Gus Van Sant proved that he is the most daring independent filmmaker working in the U.S. today, offering two movies where he actually gave the audience time to think. Both Elephant and Gerry are challenging and demanding unlike any other films this year. As Roger Ebert put it while talking about Gerry,” the longer the movie ran, the less I liked it and the more I admired it.”

8. Lost in Translation

Sofia Coppola proved that The Virgin Suicides was not an accident and that she is indeed one of the best writers and directors of her generation. By making quarter-life crisis meet mid-life crisis, she managed to bring together two generations that usually only looked at each other from across the tracks.

7. 11’09″01: September 11

This cooperative project overcame its gimmicky premise and out of a common event offered some of the most varied and thought-provoking short films of the year.

The film’s multitude of perspectives from filmmakers from all around the globe permitted the audience to make some sense of pure chaos.

6. Rivers and Tides: Andy Goldsworthy Working With Time

The only film that could capture the beauty of Goldsworthy’s art, the natural degradation and ephemeral essence of each work being preserved in its transfer to moving image. This meditative documentary brought peace to an audience that came to realize that human life does not come to an end, but simply changes as nature reclaims it.
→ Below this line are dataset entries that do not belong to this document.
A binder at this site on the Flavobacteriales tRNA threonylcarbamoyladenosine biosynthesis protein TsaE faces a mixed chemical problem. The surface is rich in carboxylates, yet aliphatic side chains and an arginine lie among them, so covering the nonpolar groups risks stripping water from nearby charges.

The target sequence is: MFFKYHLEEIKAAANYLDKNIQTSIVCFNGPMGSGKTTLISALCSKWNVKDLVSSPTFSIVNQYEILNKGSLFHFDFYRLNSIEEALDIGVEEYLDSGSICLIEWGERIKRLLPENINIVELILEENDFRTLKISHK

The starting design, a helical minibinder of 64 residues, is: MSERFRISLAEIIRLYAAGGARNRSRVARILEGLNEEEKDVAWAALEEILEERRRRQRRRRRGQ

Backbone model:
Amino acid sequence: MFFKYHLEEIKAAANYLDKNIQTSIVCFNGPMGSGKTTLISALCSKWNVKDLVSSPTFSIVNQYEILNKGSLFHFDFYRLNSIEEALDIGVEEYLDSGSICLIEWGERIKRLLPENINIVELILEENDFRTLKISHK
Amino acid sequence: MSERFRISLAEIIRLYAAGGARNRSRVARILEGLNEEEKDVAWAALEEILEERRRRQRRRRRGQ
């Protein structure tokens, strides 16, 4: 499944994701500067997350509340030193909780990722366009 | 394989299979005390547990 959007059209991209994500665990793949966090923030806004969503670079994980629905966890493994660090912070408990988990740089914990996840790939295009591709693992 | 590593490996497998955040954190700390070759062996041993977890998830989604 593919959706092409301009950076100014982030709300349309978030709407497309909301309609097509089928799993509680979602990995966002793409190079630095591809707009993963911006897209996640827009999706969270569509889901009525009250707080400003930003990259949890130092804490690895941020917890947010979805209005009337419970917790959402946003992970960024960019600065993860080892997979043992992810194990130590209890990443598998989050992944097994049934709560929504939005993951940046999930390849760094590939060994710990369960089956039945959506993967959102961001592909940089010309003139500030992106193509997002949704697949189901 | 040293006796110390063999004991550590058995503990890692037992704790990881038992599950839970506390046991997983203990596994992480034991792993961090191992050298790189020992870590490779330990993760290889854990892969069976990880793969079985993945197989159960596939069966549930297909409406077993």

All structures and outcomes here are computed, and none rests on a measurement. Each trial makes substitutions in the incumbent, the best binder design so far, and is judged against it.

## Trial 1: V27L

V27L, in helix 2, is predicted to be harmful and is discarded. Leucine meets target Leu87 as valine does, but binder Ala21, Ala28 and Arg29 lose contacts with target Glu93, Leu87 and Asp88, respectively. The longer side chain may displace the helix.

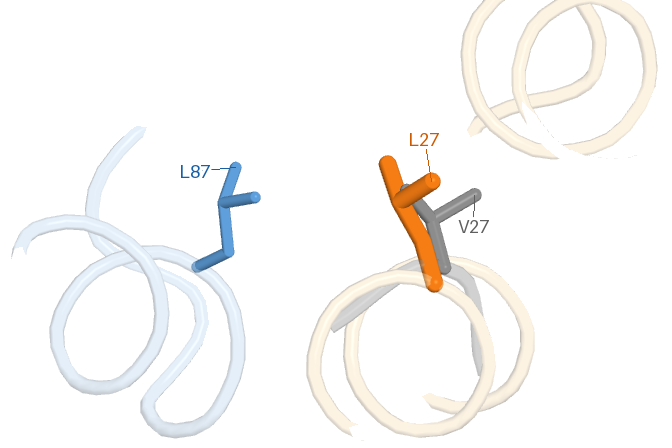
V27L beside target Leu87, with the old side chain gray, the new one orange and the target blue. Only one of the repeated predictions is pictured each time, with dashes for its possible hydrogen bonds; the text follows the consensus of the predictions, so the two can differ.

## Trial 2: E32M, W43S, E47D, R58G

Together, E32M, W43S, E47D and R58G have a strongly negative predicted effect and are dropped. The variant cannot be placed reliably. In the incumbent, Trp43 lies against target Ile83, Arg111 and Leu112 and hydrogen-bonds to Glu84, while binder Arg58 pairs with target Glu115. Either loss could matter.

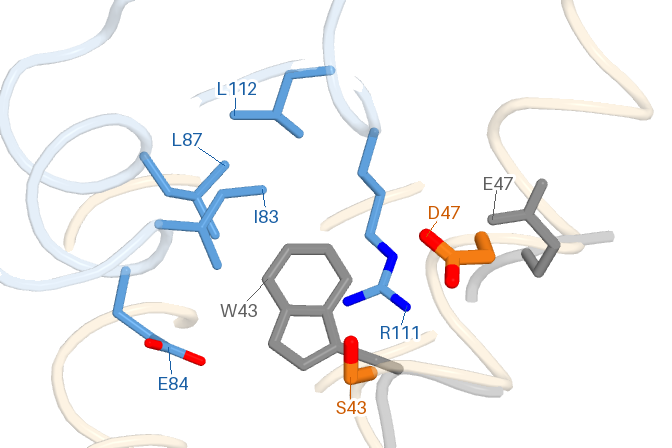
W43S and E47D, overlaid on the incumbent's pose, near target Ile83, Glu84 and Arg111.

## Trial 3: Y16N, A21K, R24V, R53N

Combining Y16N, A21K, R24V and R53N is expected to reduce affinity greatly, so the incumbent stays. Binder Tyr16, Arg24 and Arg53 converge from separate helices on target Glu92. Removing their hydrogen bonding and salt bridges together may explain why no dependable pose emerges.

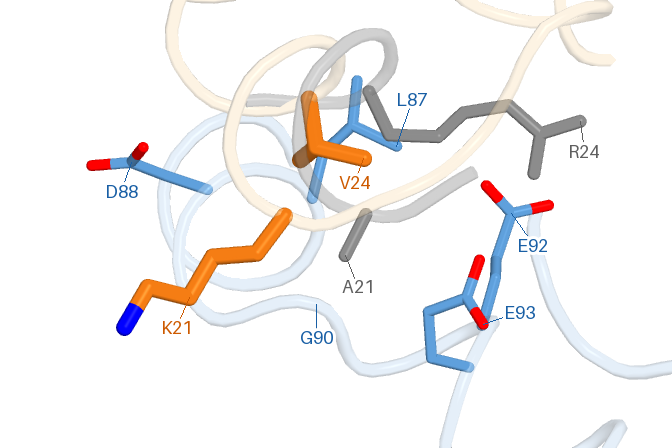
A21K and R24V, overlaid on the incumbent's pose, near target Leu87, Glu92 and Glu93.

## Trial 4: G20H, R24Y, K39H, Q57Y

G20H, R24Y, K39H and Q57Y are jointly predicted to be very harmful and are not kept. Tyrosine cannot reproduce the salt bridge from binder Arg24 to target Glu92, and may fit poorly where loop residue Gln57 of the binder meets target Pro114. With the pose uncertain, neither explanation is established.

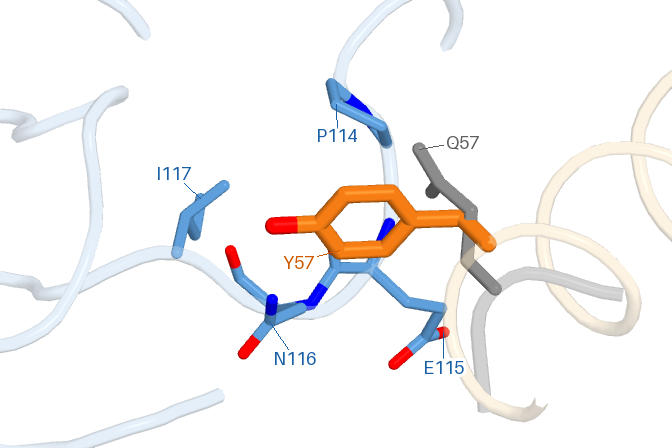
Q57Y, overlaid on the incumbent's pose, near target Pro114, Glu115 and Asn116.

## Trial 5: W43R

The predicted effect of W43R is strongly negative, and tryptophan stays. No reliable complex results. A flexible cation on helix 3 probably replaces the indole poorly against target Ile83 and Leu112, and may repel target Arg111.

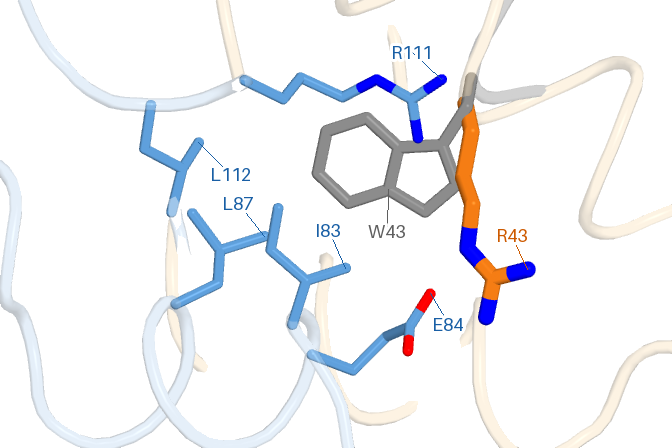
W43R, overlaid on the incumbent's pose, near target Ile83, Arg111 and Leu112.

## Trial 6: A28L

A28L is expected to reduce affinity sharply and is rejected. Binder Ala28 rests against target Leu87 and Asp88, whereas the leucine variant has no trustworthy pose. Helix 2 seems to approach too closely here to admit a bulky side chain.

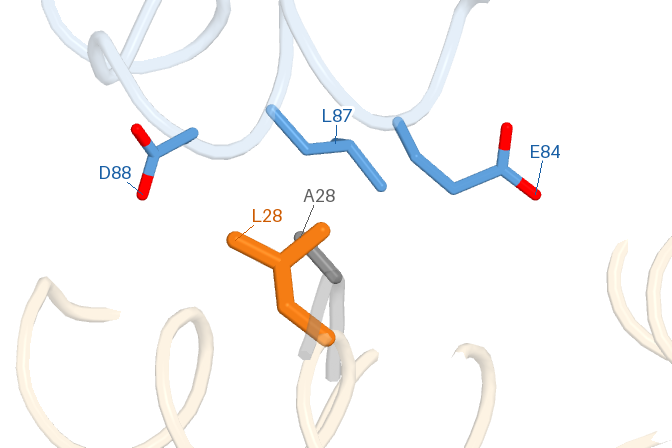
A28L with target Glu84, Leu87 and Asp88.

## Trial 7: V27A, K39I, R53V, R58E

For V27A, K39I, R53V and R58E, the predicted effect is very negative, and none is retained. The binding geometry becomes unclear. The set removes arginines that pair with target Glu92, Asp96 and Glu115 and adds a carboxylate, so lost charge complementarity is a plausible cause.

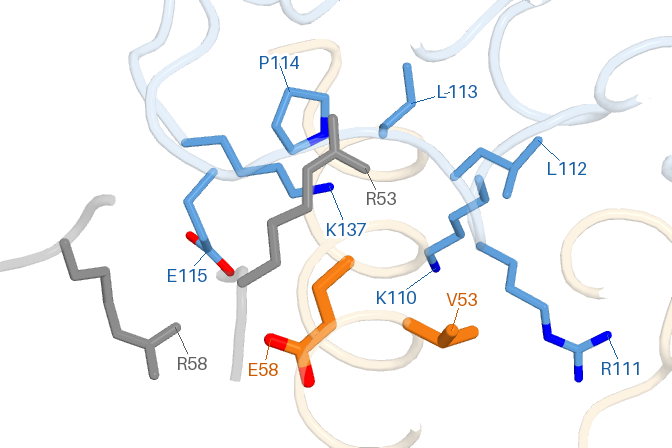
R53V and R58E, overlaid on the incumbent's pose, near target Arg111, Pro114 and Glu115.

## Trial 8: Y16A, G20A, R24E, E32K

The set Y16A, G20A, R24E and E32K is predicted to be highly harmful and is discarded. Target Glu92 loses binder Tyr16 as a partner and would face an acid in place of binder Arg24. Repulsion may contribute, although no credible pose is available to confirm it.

5. Realistic portrayals of adolescence

Two movies that could not be more unlike the other: Raising Victor Vargas, with all the duality that comes with teenage years, the innocence and the curiosity; and Thirteen, a much-needed frank portrayal of the sometimes destructive nature of adolescence. Yet, ironically, both felt so realistic that they could only have been more true to life had they been documentaries.

4. Spellbound

Yes, the spelling bee contest would not strike anyone as the most interesting documentary subject. Yet, by the end of this film, the audience realized that spelling is more exciting than a hockey game. With every pronounced letter, it seemed like a bomb could explode because we had grown to care about each of the endearing kids that walked up to the microphone to meet their fate.

3. 28 Days Later…

Danny Boyle has made an amazing comeback this year with one of the best horror movies of the decade. This apocalyptic zombie story became a haunting allegory about human nature and proved that human life is more than mere survival. Never did so much beauty come out of so much horror.

2. Finding Nemo

Pixar had many worried with Monsters, Inc., a movie that lacked the humour and intelligence of their previous efforts, but this year they proved that they have not lost their wit. In fact, Finding Nemo is undeniably the funniest film of the year. The animation is impeccable and Ellen DeGeneres gives one of the best performances of the year as a fish with short-term memory. Gives actual meaning to the three most overused letters on the Internet: LOL.